Mohammad Syahril, spokesman for the Ministry of Health, said at a press conference that most of the victims were children under the age of five. The previous figure was 133 deaths as of October 21.
“Tests found that most of the deaths were attributed to syrups contaminated with excessive amounts of ethylene glycol and diethylene glycol, two chemicals used in industrial products,” Syahril said. Said.
So far, health authorities have imported 246 bottles of the antidote for patients, most of them supplied by Singapore and Australia. The Ministry of Health said these drugs have shown significant results.
Last month, the Indonesian Food and Drug Surveillance Authority (BPOM) named five syrups containing dangerously harmful ingredients and ordered that the products be removed from the market and destroyed.

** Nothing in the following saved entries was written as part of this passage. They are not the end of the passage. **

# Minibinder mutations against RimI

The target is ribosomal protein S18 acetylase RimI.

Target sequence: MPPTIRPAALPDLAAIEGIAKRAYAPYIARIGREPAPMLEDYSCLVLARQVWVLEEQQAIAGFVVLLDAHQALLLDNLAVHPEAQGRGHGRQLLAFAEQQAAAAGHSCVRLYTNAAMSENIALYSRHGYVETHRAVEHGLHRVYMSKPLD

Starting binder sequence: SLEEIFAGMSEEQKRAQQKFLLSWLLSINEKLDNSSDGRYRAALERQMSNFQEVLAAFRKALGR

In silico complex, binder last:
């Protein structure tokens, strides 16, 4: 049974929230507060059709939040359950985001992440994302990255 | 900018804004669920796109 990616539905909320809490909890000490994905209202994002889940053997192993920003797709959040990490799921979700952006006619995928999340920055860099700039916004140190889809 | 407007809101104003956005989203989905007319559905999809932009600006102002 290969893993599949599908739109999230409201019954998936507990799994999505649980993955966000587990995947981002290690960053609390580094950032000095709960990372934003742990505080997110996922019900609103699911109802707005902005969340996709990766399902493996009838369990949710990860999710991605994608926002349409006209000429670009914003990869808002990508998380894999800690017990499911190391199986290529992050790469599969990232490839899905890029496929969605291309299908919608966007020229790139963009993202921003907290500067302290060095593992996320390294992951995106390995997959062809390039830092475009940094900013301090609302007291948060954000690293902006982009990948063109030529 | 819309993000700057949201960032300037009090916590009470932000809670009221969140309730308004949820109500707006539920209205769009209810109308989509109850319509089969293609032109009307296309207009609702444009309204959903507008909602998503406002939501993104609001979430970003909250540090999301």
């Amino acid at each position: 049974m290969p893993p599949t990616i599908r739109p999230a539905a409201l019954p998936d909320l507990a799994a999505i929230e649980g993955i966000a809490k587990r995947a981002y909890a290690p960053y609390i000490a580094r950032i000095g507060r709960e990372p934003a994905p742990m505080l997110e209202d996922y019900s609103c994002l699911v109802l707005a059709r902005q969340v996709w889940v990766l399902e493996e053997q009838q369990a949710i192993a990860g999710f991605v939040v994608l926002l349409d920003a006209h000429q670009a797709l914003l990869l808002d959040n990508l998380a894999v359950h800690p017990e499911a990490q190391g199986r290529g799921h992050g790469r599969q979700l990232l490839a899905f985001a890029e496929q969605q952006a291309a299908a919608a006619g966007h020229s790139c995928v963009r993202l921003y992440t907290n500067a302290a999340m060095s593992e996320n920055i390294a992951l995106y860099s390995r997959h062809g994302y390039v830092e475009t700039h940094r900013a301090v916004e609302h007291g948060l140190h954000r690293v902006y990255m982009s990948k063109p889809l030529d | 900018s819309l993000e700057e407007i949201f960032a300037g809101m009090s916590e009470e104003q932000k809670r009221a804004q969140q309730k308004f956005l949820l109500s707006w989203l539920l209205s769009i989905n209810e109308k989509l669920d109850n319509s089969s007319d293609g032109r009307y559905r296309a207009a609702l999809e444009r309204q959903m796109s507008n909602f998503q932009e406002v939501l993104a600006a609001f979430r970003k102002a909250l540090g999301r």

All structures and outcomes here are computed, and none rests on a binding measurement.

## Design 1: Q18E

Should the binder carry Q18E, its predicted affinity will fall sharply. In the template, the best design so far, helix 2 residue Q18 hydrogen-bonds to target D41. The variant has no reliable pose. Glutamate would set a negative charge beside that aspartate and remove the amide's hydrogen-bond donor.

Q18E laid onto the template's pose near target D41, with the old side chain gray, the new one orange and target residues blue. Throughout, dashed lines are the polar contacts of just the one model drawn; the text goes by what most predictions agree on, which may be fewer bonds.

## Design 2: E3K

The agency soon announced a list of 156 contamination-free syrups and asked parents and healthcare professionals not to use other liquid medicines that are not on this list.
police case
Police launched an investigation against three local pharmaceutical companies. Two of them temporarily lost their license to manufacture medicinal syrups.
Prior to this event, the Ministry of Health was treating two or five cases of acute renal failure per month.
Indonesia announced this increase in deaths shortly after a similar tragedy occurred in the West African city of Gambia, where 66 child deaths were recorded and an investigation was launched to determine whether these deaths were linked to imported syrups.
Earlier in October, the World Health Organization (WHO) announced that it had found “unacceptable amounts” of diethylene glycol and ethylene glycol in four Indian cough syrups that played a role in the deaths of these children in The Gambia.